Edit: Even the results in REPL are not always reproducibly. Don't use the is operator for str, bytes, int, float.

I guess the AST-Parser and/or Bytecode optimizer scans for equal literals and replaces them with a reference to the same object.
This explains why the first result is True and the second one False.
In interactive mode (repl) a and b referring to two different str objects.
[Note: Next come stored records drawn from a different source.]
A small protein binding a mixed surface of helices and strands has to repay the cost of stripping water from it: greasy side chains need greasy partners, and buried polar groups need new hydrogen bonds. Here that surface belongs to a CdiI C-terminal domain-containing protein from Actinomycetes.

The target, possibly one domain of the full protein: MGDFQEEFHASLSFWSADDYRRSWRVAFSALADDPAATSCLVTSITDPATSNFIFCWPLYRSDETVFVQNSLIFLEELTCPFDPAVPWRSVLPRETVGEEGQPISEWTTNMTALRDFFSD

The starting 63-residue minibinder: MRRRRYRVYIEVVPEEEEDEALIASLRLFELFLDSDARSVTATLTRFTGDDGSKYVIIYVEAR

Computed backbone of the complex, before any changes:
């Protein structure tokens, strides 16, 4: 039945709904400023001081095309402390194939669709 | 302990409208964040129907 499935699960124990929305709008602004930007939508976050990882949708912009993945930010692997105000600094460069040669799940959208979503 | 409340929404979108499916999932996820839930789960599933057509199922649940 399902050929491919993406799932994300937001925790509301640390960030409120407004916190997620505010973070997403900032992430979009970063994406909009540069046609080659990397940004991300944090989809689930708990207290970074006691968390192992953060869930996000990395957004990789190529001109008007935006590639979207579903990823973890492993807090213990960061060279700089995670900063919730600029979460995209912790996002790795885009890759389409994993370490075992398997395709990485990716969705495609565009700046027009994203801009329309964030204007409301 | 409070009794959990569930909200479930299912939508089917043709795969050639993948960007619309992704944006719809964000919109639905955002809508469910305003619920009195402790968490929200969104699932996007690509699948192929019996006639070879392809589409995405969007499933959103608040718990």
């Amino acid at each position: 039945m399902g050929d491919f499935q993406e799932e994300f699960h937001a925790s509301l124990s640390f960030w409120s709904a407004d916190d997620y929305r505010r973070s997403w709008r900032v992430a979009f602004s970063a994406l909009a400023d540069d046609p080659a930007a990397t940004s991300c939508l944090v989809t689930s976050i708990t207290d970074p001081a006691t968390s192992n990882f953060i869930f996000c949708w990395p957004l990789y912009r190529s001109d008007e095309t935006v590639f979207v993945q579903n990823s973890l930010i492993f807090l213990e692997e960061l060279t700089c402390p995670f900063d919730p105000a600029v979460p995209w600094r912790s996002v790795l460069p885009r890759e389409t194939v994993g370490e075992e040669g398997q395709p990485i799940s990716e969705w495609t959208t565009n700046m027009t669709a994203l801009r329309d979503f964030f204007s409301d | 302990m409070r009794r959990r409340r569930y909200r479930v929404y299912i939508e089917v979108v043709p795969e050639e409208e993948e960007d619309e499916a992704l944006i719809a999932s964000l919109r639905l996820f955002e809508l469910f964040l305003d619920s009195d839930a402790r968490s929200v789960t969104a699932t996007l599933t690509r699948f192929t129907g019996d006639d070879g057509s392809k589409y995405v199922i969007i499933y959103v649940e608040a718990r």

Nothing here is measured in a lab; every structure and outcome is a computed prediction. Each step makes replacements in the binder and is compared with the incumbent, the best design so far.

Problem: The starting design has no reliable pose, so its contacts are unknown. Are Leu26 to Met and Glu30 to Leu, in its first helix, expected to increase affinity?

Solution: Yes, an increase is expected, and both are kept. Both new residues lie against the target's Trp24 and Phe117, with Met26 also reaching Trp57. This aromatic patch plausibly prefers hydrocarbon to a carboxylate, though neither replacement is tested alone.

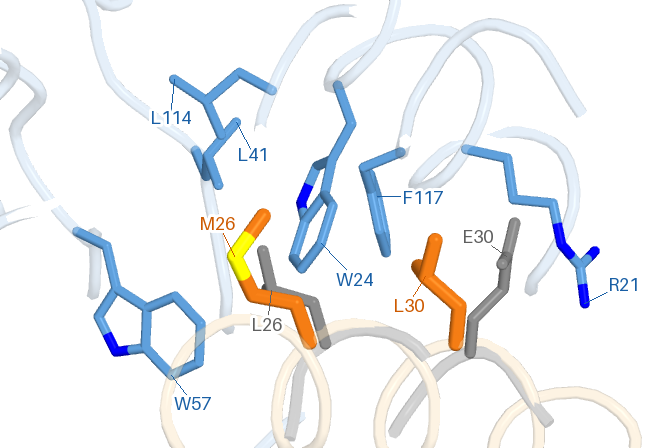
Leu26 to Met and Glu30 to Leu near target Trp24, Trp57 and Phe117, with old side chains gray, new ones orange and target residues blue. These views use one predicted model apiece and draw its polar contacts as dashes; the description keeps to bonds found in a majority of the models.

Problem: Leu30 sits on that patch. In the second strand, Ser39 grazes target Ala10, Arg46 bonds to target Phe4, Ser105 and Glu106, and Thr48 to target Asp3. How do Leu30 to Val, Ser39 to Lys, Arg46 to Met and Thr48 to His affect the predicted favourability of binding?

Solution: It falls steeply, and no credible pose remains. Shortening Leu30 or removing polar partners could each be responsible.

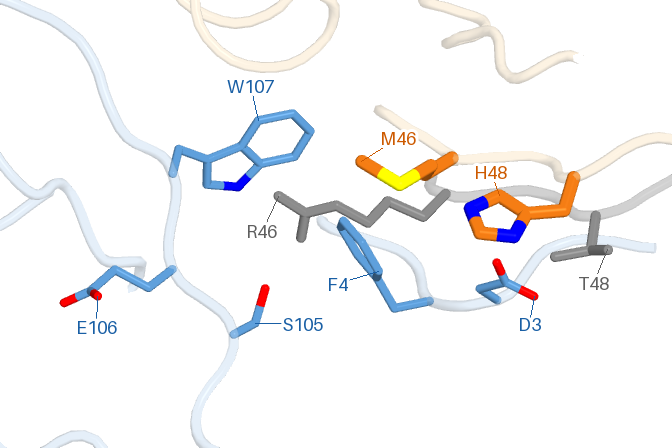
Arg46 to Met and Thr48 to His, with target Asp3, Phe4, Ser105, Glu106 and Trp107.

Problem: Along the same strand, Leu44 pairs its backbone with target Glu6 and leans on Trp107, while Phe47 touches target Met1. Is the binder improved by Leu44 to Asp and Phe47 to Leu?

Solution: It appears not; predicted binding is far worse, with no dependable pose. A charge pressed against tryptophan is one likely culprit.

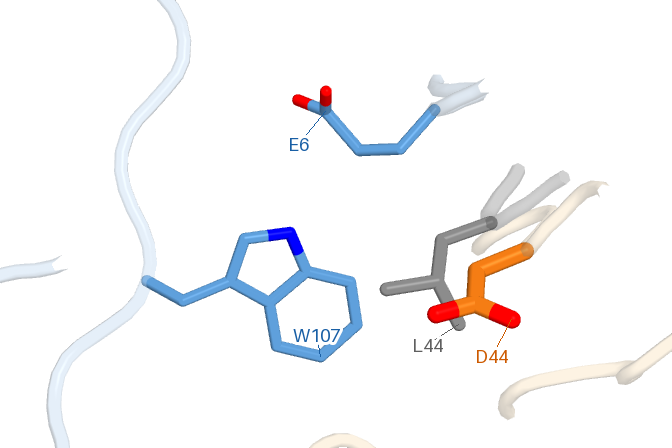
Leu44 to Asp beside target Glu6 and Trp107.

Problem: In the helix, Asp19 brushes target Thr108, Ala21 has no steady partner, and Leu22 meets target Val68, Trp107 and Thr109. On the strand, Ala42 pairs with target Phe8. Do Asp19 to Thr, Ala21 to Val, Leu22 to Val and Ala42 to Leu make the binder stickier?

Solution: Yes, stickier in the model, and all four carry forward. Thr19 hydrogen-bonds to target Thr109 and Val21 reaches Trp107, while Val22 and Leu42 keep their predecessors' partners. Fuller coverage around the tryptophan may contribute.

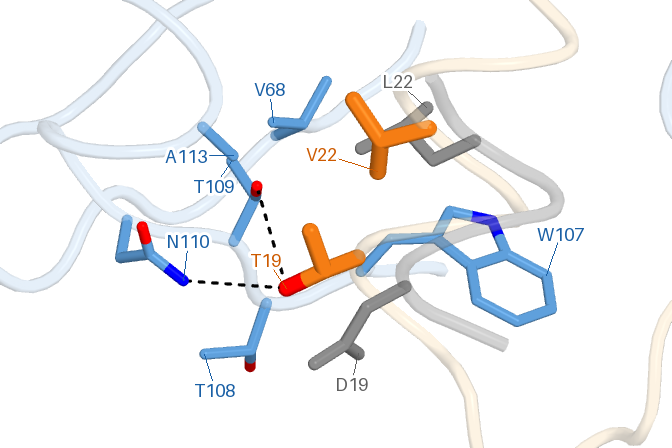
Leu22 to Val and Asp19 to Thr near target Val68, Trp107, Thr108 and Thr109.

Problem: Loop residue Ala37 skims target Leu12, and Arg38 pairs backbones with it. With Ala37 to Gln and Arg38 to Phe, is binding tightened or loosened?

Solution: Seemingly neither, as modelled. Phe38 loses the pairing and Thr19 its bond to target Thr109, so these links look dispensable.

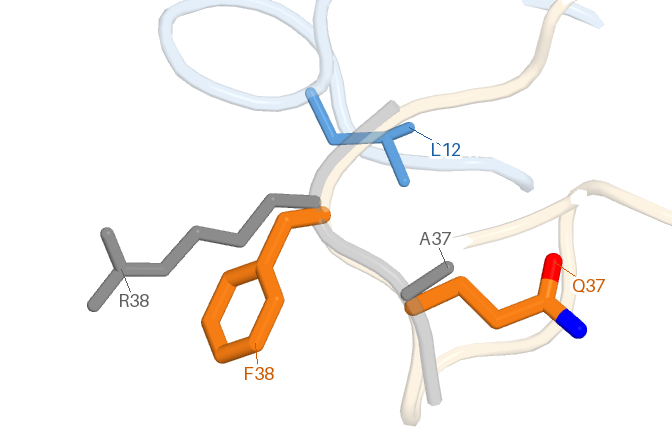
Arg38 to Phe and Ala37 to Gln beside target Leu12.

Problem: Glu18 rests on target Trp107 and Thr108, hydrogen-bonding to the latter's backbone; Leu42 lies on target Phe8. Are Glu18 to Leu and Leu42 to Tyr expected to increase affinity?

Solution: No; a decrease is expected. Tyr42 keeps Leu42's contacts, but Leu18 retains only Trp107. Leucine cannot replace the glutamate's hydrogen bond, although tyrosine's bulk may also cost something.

Use only the is operator, if you want to check Identity.
You can check the identity of Singletons like None, True, False, ....
Also of all other objects like list, tuple, dict, set, functions, classes, types.
Surprise, also for str and bytes, but not if you create new literals.
WORK = "work"
RUN = "run"
STOP = "stop"

def some_function(choice):
    if choice is WORK:
        print('Go to work')
    elif choice is RUN:
        print('You are late. Run baby..')
    elif choice is STOP:
        print('Go Home.')
    else:
        print('Got invalid input')

some_function("work") # <- invalid input
some_function(WORK)
"work" is not WORK and "run" is not RUN and "stop" is not STOP
The good thing is, if you enter this in Python 3.8, you get a nice SyntaxWarning and there is some auto correction going on in the background.
Error:
SyntaxWarning: "is not" with a literal. Did you mean "!="?
With mutable objects this should be clear.
d1 = {}
d2 = {}
The name d1 refers to a dict
The name d2 refers to another new dict
Same for tuple- list-literals.

Now a example with immutable objects:
a = 5
b = 5
Name a and name b should refer to two different objects.
But this it not the case. The Python interpreter creates a range of numbers in memory and literals like the 5 is reusing the object for 5 from memory. But this is not the case for bigger numbers. You know, memory is limited.

The differences you see, comes from optimization and implementation details.
If you want to check for equality, don't use the is operator.